The creation of the PSTR model involves the identification of the process model, estimation, and evaluation stages. The model identification consists of the homogeneity test, the selection of the transition variable, the determination of the appropriate transition function if homogeneity is rejected, and the selection of the appropriate m value. If the non-linear least squares estimation (LSE) method is used in the parameter estimation, identification tests can be applied in the evaluation phase. An example of a remaining heterogeneity test is given in these tests.

The additive model of the PSTR model, which allows more regime than the two different regimes, can be denoted as

$$ {y}_{\mathrm{i}\mathrm{t}}={\alpha}_{\mathrm{i}}+{\beta}_0^{\prime }{x}_{\mathrm{i}\mathrm{t}}+\sum \limits_{\mathrm{J}=1}^{\mathrm{r}}{\beta}_1^{\prime }{x}_{\mathrm{i}\mathrm{t}}{F}_{\mathrm{j}}\left({q}_{\mathrm{i}\mathrm{t}}^{\left(\mathrm{j}\right)};{\gamma}_{\mathrm{j}},{c}_{\mathrm{j}}\right)+{\varepsilon}_{\mathrm{i}\mathrm{t}} $$
(3)

The beginning of the modeling process involves testing the PSTR model against homogeneity. Statistically, when the data generation process is homogeneous, the PSTR model cannot be determined. In the PSTR model mentioned above, the model becomes homogenous under H0 : γ = 0 or \( {H}_0^{\prime }:{\beta}_1=0 \). However, these tests are not standardized in the null hypothesis, since the PSTR model has undetermined error parameters. Besides, the location parameters (c) are not determined under the null hypothesis. The same is true for β1 under H0 and γ under \( {H}_0^{\prime } \). For the solution of this problem, Luukkonen et al. [62] approach is used. For the problem of determination, instead of F(qit; γ, c), first-order Taylor expansion around γ = 0 is used. By re-parameterizing, the auxiliary regression can be generated as follows:

$$ {y}_{\mathrm{i}\mathrm{t}}={\alpha}_{\mathrm{i}}+{\uptheta}_0{x}_{\mathrm{i}\mathrm{t}}+{\uptheta}_1{x}_{\mathrm{i}\mathrm{t}}{q}_{\mathrm{i}\mathrm{t}}+\cdots +{\uptheta}_{\mathrm{m}}{x}_{\mathrm{i}\mathrm{t}}{q}_{\mathrm{i}\mathrm{t}}^{\mathrm{m}}+{\varepsilon}_{\mathrm{i}\mathrm{t}}^{\ast } $$
(4)

while θ1, ⋯, θm are multipliers of γ, and Rm is rest of the Taylor expansion; \( {\varepsilon}_{\mathrm{it}}^{\ast } \) is equal to \( {\varepsilon}_{\mathrm{it}}+{R}_{\mathrm{m}}{\beta}_1^{\prime }{x}_{\mathrm{it}} \). As a result, the hypothesis H0 : γ = 0 becomes equivalent to \( {H}_0^{\ast }:{\uptheta}_1=,\cdots, ={\uptheta}_{\mathrm{m}}=0 \).

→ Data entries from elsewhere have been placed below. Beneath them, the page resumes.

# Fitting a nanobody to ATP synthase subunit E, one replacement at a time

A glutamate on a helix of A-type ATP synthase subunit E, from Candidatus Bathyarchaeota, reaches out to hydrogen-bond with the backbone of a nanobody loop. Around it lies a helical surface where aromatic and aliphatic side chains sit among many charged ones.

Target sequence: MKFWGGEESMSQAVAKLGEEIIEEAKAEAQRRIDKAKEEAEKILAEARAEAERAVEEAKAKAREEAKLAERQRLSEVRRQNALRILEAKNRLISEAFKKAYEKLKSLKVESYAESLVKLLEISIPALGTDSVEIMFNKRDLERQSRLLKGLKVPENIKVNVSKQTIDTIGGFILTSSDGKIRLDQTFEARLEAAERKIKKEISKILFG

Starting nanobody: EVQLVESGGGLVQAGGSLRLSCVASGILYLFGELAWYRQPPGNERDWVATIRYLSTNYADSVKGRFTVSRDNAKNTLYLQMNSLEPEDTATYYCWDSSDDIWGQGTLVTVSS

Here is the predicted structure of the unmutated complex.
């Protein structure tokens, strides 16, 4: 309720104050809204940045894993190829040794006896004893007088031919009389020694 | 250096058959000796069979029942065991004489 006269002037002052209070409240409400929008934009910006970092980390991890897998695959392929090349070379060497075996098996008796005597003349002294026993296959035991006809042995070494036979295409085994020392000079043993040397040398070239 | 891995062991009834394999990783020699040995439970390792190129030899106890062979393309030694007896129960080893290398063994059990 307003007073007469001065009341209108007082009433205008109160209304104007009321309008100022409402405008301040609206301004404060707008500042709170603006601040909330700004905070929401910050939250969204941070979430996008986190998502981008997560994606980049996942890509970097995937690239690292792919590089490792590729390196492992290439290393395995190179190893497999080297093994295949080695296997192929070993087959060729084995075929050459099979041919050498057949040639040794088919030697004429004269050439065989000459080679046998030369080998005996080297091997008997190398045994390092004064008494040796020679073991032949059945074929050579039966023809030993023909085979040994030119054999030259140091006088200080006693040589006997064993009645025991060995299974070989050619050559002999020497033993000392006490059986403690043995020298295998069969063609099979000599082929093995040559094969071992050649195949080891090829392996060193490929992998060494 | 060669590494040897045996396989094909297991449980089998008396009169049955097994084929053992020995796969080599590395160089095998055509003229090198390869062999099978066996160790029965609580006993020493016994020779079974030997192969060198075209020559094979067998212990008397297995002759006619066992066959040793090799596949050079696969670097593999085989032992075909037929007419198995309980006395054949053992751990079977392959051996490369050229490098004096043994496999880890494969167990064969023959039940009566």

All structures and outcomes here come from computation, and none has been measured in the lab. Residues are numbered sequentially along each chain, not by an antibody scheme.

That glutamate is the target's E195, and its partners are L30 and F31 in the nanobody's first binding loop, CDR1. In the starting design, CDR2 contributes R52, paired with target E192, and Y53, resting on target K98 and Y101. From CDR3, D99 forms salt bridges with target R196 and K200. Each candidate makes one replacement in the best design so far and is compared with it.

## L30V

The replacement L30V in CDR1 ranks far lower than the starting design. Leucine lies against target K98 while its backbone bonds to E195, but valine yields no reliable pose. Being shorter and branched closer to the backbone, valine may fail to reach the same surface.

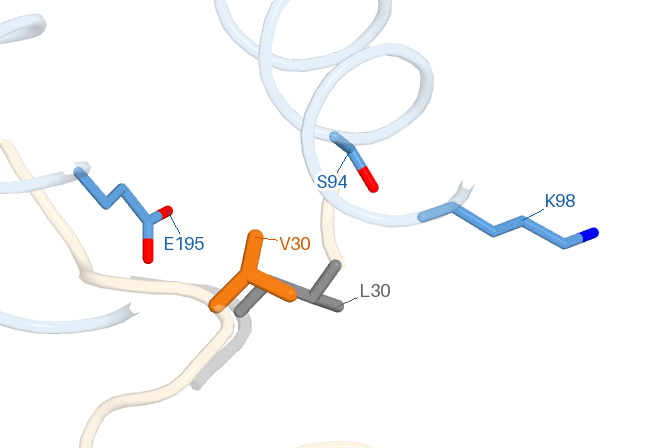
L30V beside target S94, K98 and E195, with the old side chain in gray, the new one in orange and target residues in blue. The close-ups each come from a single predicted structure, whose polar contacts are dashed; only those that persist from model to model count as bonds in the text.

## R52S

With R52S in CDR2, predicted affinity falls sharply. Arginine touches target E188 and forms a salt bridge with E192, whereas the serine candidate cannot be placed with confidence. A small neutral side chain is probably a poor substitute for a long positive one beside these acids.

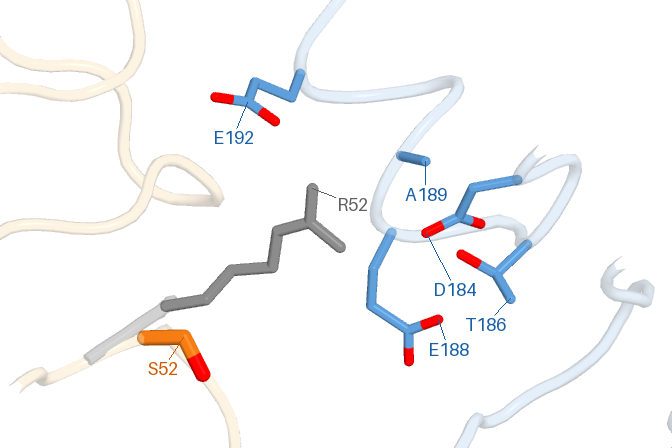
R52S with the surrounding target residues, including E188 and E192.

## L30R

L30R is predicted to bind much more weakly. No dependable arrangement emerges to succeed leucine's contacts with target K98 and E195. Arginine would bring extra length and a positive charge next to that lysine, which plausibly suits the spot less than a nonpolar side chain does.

This test can be used to select the appropriate qit transition variable in the PSTR model. In this case, the test is performed for “candidate” transition variables, and the most strongly rejected variable for linearity can be specified as a transition variable. Secondly, the homogeneity test can be used to determine the value of m in the logistic transition function. Granger and Terasvirta [38] and Terasvirta [96] have proposed sequence tests to choose between m = 1 and m = 2.

Parameters in the panel smooth transition model can be estimated by using the fixed effect estimators and the non-linear LSE method. One of the most important points of estimation of the PSTR model is the selection of initial values. For smooth transition models, the initial values can usually be obtained from the grid search of the transition function.

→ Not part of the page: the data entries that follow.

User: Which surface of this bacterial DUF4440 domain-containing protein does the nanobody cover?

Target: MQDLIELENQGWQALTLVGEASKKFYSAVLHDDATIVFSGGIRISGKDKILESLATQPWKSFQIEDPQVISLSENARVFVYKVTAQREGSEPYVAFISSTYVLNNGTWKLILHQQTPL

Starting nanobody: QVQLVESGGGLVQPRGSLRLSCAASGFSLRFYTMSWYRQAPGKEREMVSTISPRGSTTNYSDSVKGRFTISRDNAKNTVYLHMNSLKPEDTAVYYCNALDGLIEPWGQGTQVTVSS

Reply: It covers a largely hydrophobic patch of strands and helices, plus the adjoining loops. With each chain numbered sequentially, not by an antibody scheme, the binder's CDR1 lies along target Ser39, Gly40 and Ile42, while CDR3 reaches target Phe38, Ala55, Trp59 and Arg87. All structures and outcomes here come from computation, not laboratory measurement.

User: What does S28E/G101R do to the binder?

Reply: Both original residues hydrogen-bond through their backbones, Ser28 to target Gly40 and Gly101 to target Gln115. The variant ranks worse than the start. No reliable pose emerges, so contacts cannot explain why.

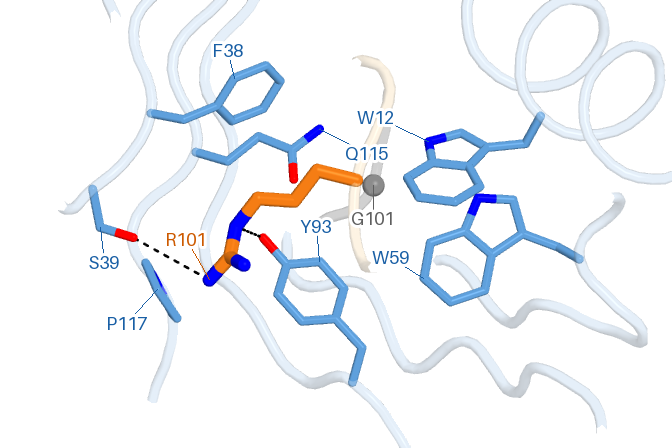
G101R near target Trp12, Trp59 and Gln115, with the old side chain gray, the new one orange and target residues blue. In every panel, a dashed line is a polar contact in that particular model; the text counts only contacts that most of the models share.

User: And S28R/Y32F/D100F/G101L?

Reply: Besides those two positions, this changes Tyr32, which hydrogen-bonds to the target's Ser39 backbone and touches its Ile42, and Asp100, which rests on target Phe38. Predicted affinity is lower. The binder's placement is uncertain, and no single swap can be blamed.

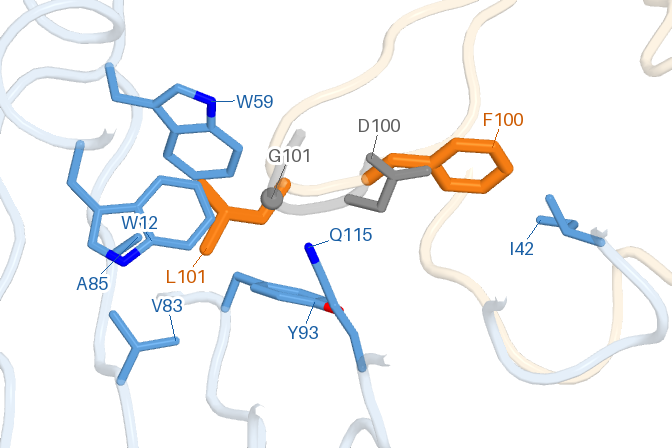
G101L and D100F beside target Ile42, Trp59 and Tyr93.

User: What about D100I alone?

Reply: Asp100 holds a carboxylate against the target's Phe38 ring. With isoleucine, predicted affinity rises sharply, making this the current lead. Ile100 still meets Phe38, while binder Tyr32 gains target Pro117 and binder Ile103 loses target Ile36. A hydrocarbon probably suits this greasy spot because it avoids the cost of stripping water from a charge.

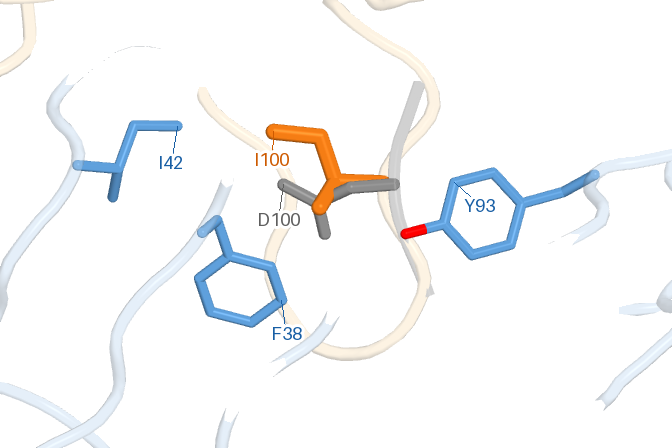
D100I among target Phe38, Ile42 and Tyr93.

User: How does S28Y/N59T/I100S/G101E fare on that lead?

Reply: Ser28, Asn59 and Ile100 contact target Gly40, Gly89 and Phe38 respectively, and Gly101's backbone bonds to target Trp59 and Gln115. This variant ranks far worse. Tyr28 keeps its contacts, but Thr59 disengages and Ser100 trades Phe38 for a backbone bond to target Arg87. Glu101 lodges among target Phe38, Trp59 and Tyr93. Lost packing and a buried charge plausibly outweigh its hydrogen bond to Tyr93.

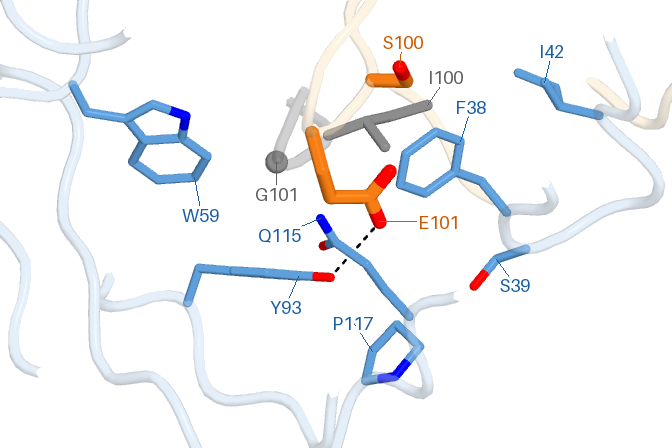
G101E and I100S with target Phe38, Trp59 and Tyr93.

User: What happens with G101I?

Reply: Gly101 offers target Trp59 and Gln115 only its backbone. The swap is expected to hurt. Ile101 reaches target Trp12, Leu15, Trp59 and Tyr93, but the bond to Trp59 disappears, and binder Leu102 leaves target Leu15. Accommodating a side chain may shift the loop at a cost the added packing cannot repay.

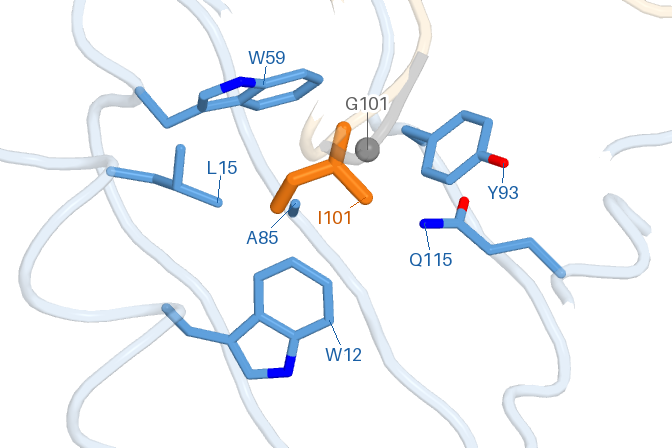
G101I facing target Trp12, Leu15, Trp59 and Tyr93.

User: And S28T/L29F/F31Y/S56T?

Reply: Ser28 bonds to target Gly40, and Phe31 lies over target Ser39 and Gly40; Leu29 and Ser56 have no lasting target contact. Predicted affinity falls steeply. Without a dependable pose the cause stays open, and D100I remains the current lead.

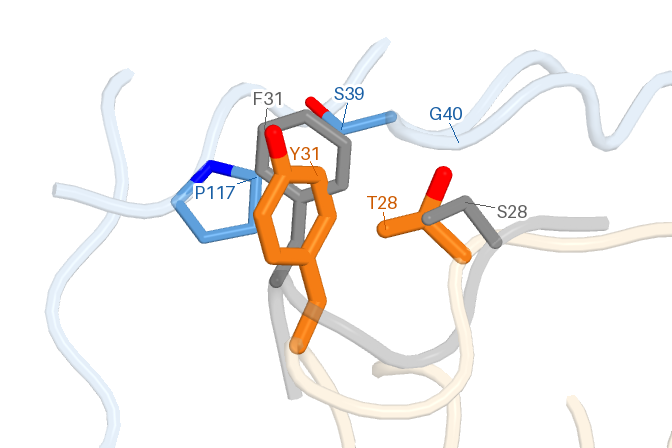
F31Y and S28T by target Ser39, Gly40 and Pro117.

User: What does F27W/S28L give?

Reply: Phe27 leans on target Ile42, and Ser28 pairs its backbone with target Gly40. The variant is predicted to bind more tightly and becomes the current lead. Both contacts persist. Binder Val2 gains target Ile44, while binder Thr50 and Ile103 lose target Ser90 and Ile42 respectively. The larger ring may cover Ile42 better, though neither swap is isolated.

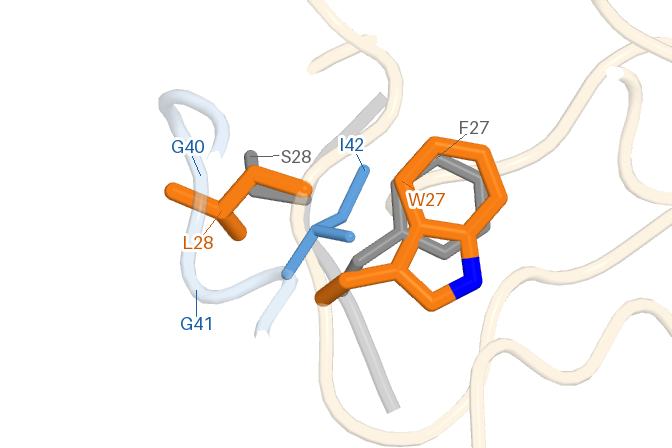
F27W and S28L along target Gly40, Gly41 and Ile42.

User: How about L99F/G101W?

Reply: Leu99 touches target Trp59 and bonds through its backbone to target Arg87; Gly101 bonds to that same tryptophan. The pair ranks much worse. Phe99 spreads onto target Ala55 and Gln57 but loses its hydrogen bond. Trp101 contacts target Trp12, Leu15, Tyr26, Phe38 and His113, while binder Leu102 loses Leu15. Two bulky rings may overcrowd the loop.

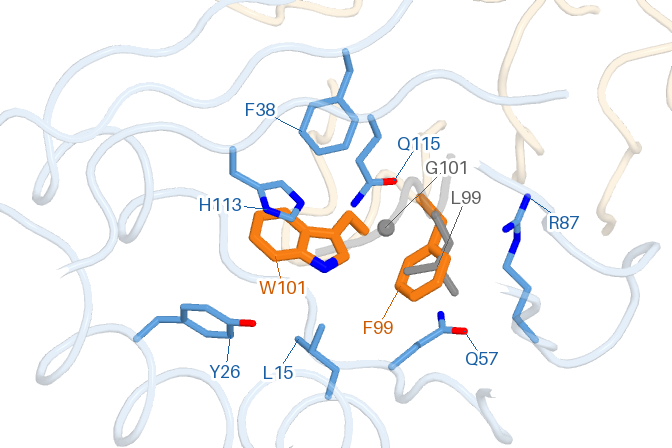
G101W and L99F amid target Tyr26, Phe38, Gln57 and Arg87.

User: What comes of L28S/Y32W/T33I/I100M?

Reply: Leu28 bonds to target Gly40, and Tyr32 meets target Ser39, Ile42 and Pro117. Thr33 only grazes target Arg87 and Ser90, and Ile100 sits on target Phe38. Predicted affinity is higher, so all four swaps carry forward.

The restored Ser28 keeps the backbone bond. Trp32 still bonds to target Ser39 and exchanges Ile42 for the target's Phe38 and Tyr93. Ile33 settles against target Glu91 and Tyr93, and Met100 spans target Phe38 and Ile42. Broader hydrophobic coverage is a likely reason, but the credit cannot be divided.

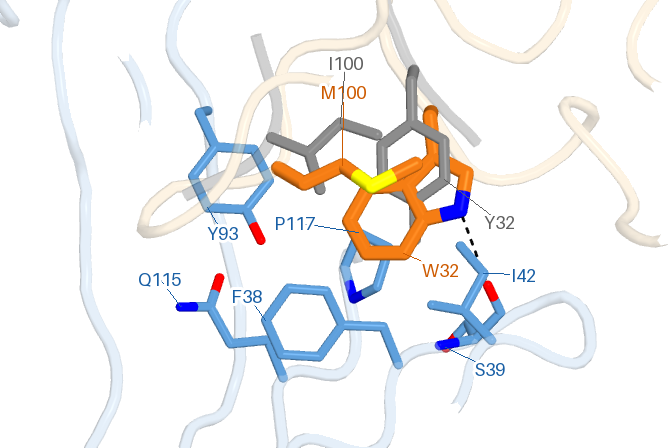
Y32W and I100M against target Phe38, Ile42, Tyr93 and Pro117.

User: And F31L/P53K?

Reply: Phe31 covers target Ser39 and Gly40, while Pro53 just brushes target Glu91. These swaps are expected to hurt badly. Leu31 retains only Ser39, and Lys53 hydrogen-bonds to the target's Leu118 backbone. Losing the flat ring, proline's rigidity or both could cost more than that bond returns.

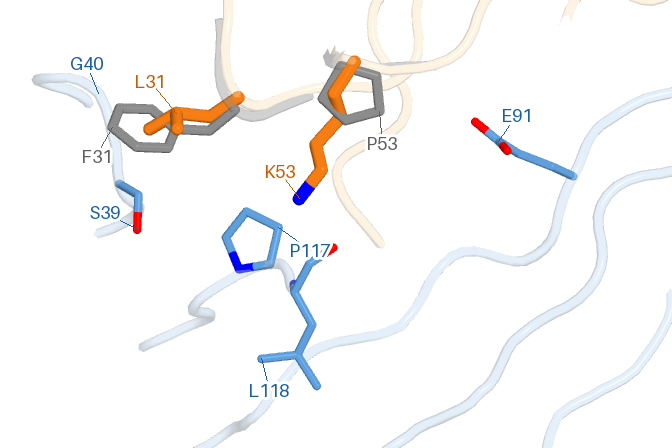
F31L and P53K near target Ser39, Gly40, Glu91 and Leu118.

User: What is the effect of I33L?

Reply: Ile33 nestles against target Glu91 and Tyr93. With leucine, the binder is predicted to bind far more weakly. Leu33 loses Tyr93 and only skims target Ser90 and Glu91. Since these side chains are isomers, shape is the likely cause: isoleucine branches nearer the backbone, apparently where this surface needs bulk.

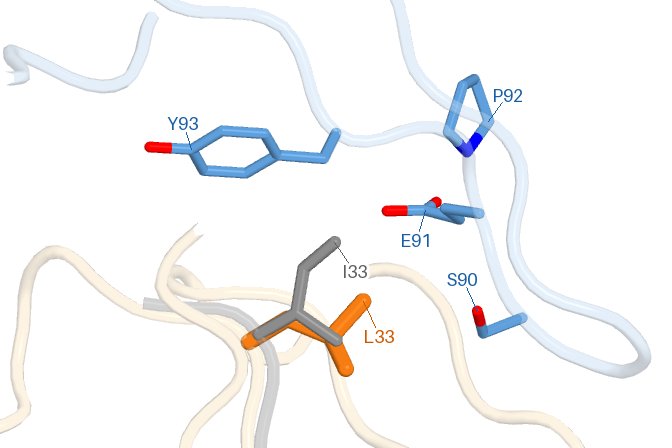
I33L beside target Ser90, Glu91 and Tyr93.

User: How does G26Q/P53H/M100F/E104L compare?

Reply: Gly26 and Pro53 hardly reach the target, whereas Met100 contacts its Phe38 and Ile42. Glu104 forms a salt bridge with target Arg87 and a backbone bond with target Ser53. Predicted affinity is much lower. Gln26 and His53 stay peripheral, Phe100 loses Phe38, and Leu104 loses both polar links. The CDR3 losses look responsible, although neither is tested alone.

Consider the additive PSTR model specified in Eq. (3) for r = 2, with respect to the absence of linearity (denoted as the non-existence of heterogeneity). In this case, the model can be shown as

$$ {y}_{\mathrm{i}\mathrm{t}}={\alpha}_{\mathrm{i}}+{\beta}_0^{\prime }{x}_{\mathrm{i}\mathrm{t}}+{\beta}_1^{\prime }{x}_{\mathrm{i}\mathrm{t}}{F}_1\left({q}_{\mathrm{i}\mathrm{t}}^{(1)};{\gamma}_1,{c}_1\right)+{\beta}_2^{\prime }{x}_{\mathrm{i}\mathrm{t}}{F}_2\left({q}_{\mathrm{i}\mathrm{t}}^{(2)};{\gamma}_2,{c}_2\right)+{\varepsilon}_{\mathrm{i}\mathrm{t}} $$
(5)

where \( {q}_{\mathrm{it}}^{(1)} \)ve \( {q}_{\mathrm{it}}^{(2)} \) are the transition variables. The state variable \( {q}_{\mathrm{it}}^{(2)} \) is the lag of dependent variable xit − p = (GDP/Population)it − p .The null hypothesis H0 : γ2 = 0 can be formed in the two-regime PSTR model, which is estimated to be non-heterogeneous.Footnote 3

The goal of testing for non-remaining heterogeneity is twofold. It is a misspecification test, but it can also be used to determine the number of transition. For this purpose, the following steps are undertaken to determine the number of regimes:

  • The linear (homogeneous) model is estimated, and homogeneity is tested at the determined α significance level.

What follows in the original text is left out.